My period stains were shown to the driver, maids by mother in law

So, I have an arranged marriage of 6 years and have 2 daughters, my husband is nice, used to support and care for me a lot, but having his mother as a single parent and an arthritis patient, he was more biased towards her every time. After 3 months, I felt that I was targeted mentally and emotionally by my mother in law (mil) and sister in law (sil), and on complaining, as usual he used to scold me only, saying that I should understand. Now a month ago, his mother died, and since he was very much attached, he is not able to get over it easily, but his sister, on the very next day, started blaming me for her mother’s death, and took all the papers of our house and keys of locker, and my jewelry and everything, saying that I won’t be able to take care of that, so she will. Now she’s manipulating my husband that he should give all the remaining controls of our house to her, and I was showing only fake concern, if I was that true, I shouldn’t have fought with his mother. I mean, c’mon, every saas-bahu has their fights, doesn’t mean you would want either of them to die, and she died because of pneumonia. Nobody was there for me or my kids, when I needed them the most, but when she was in hospital, none of us knew that this would happen, so only me and my husband were there all the time, crying and praying, even her daughter used to come for just 1 hour max. Now, we are living separately, he is staying with his sister at her house and I’m at my mother’s, with my kids.
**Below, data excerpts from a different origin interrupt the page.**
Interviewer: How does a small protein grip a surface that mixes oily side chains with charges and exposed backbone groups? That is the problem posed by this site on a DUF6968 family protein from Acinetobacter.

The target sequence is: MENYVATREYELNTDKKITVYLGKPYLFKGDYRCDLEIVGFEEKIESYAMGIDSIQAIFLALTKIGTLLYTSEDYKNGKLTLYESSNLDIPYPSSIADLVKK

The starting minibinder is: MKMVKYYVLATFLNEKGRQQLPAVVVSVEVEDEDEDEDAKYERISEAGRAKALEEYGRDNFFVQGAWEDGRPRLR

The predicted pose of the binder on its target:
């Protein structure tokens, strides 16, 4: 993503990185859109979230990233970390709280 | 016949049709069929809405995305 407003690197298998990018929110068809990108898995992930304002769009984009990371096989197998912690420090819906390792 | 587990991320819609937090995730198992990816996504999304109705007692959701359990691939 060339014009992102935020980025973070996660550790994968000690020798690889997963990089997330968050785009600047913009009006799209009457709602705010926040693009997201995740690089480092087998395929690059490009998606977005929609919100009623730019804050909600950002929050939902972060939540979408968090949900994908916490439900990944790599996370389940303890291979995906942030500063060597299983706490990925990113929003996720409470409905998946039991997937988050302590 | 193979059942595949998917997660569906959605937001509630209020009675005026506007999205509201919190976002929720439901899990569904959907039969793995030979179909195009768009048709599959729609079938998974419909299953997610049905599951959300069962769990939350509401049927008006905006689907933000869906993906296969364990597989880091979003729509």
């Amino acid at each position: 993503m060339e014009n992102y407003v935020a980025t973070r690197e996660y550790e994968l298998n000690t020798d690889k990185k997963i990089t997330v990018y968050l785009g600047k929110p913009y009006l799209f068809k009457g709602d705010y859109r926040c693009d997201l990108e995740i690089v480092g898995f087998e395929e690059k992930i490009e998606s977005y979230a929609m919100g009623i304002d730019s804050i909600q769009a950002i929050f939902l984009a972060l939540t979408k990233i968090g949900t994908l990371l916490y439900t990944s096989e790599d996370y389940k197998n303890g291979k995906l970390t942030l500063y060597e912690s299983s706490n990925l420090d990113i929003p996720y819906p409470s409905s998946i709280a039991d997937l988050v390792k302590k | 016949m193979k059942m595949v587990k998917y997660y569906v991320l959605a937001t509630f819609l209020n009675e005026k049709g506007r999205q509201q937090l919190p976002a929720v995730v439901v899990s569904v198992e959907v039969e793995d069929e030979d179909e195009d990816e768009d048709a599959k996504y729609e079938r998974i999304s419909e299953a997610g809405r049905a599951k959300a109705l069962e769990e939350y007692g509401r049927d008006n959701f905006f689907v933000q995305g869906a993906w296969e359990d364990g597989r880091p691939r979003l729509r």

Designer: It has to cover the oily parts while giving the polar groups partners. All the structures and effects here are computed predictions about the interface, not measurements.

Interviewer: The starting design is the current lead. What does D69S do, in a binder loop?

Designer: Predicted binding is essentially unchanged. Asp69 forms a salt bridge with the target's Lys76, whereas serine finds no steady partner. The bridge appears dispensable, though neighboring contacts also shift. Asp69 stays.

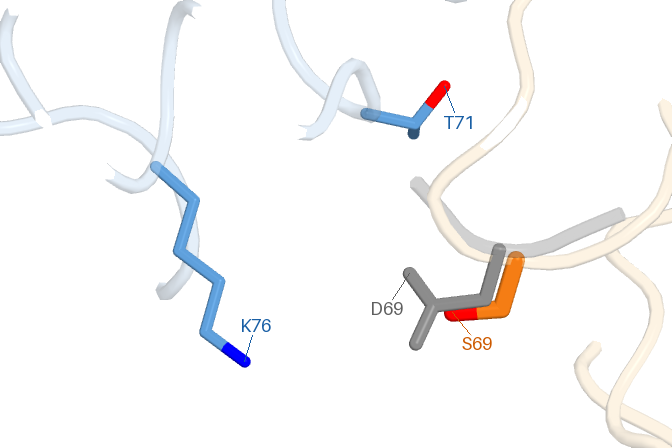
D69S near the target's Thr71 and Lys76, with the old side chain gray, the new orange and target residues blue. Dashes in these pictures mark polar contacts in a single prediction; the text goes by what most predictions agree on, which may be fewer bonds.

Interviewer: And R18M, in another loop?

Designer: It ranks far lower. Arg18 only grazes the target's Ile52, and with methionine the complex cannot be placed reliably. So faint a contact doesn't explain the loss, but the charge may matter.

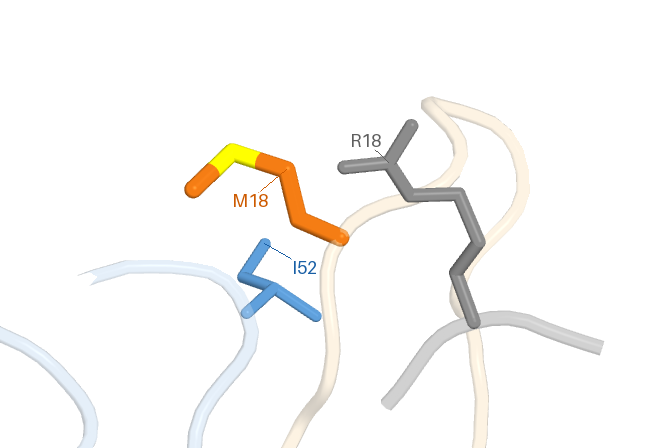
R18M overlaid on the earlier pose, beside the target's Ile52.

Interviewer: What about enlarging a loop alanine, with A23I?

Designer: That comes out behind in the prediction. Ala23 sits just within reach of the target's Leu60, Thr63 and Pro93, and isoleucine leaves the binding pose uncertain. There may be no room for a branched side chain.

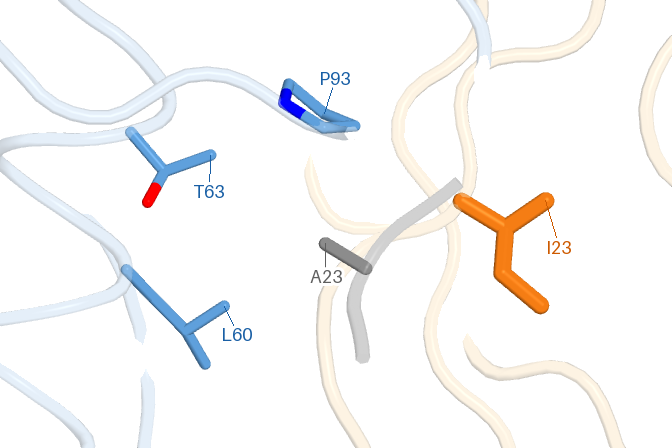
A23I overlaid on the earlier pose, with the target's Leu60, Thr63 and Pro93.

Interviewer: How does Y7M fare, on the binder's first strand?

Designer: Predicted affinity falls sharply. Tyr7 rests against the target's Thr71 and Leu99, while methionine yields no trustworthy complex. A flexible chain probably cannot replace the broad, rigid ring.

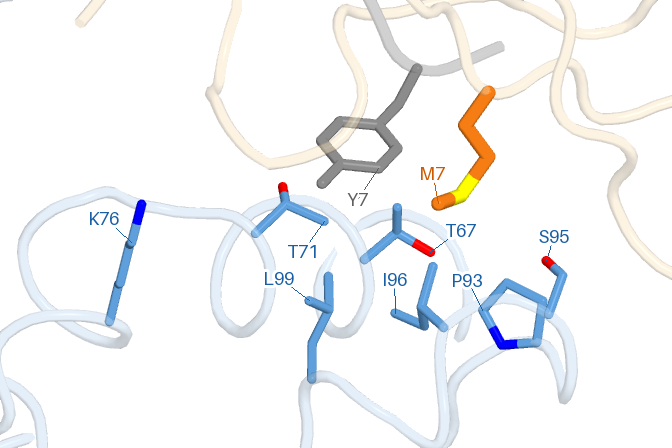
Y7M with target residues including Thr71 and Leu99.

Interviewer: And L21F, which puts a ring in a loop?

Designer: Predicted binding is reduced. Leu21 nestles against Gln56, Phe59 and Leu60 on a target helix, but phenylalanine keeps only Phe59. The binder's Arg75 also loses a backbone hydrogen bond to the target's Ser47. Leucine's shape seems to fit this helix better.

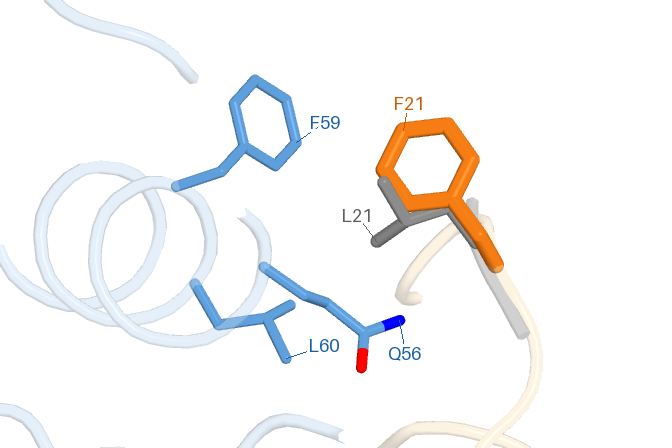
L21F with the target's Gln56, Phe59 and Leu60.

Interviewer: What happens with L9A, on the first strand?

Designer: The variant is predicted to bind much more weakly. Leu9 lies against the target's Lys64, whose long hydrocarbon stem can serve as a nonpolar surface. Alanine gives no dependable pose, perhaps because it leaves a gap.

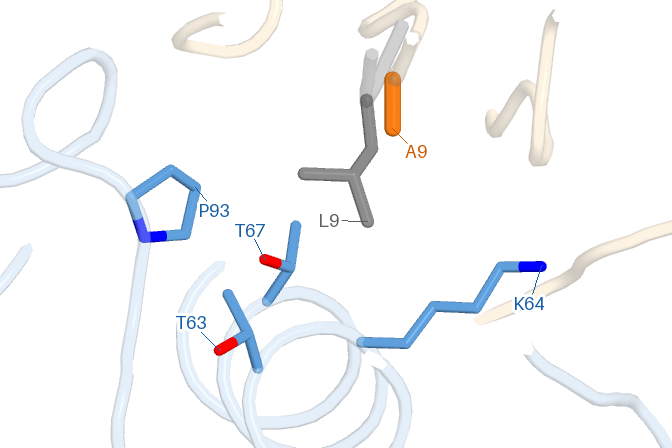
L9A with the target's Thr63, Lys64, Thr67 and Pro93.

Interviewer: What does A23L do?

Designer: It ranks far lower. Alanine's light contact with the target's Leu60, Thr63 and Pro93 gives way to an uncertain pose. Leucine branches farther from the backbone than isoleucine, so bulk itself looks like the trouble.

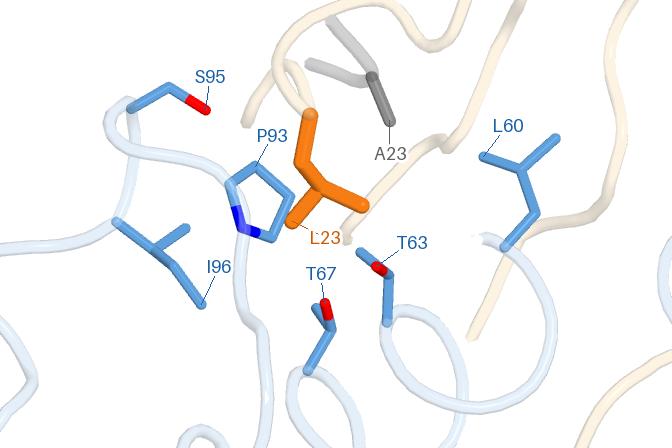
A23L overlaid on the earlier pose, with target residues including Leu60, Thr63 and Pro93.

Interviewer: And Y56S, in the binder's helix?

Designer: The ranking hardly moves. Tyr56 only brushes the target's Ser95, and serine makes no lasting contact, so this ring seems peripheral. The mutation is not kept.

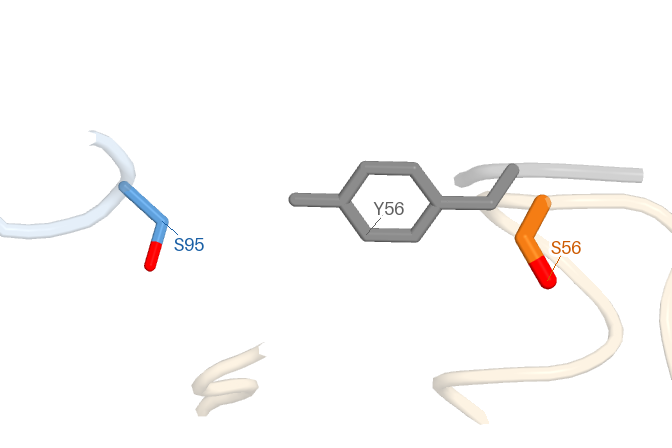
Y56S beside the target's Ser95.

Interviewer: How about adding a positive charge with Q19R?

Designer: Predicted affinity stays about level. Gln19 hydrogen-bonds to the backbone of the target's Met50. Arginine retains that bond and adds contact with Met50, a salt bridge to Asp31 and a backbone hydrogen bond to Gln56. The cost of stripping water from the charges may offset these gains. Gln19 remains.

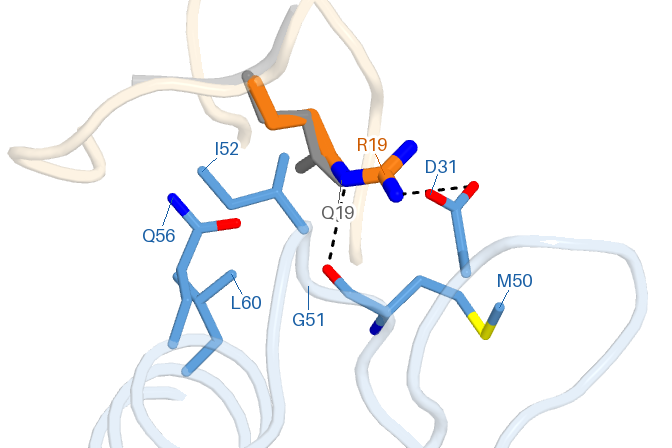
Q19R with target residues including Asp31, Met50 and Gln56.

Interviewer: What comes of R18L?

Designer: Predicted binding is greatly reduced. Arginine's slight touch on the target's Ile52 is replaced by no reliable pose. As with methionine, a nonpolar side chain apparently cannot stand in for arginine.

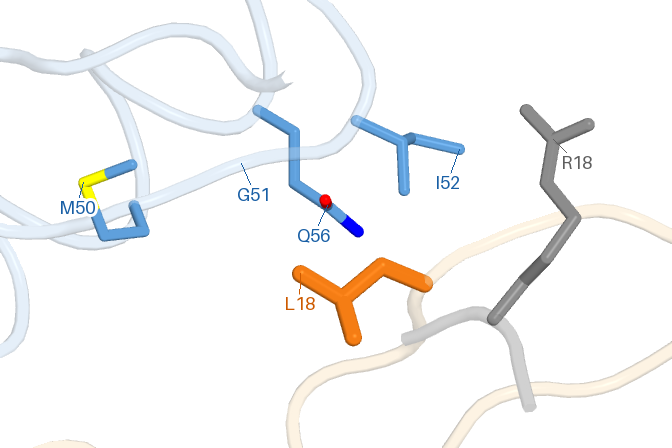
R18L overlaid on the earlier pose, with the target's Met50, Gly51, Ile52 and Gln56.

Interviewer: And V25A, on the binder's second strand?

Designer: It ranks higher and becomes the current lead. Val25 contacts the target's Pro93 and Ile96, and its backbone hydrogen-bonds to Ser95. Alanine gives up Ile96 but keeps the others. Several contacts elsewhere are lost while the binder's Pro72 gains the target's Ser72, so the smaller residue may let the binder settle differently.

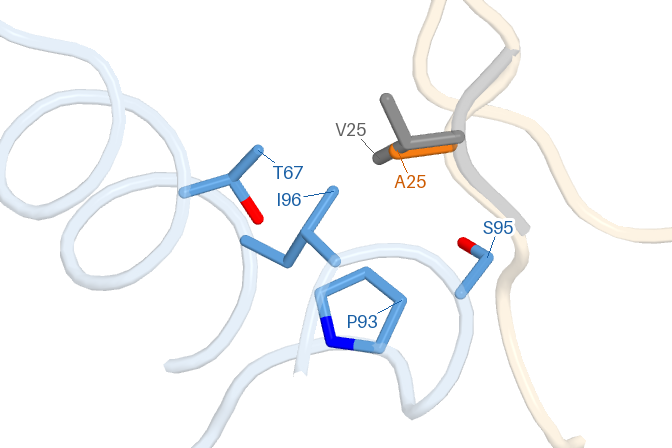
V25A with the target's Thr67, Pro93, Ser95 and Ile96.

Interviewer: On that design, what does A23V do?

I am not able to face anybody now. Idk what has happened to my husband in this 1 month, that he is only insulting me in front of everybody that maybe I’ve tortured his mother a lot, only on the words of his sister. I’ve even heard one of her conversations, where she was saying that we shouldn’t all sleep together since it’s suffocating to sleep with 2 kids on a bed, so we should sleep in different bedrooms with each kid, and her mother came into her dreams saying that she should keep the keys to our house, and I should leave the house and all the things associated with her, only because I used to have arguments with her mother. I’m really confused as to what to do. My husband was never like this. Atleast he was sensible enough to know what’s right or not, if not take sides. I’ve asked him to take a divorce, when he said that he’s only living for his sister and daughters, and he agreed. Yeah a month, but I feel that mental torture I’ve faced in those 6 years, where my parents were abused and not allowed into my house, where I was pushed back in my 1st pregnancy, their language, where they almost threw away my 2nd daughter because she’s a daughter, i was even being threatened that they’ll make a police complaint stating I’ve tried to kill my mil, 3 months after my marriage, I cannot even explain what I went through, maybe the timing is very wrong, but I couldn’t just stand it anymore. I broke down that even if I’m that bad, then leave me, and let me live. My husband is def nice but he never took a stand, we never lived a normal married life, so I don’t expect him to take a stand now. He would never consider taking counselling. Never. Because again, whenever he used to, his mother used to cry ki mai toh akeli hu, tere papa bhi nahi hai, toh tu mujhe suna raha hai. She used to do that emotional drama. Not even once in our 6 years, we were allowed to keep our room’s door closed. And may sound cringe, but there are a lot of things which I cannot even tell, where in my period stuff was shown to my brother, and not just that, I cannot forget how our press vala, driver, maids even knew about it.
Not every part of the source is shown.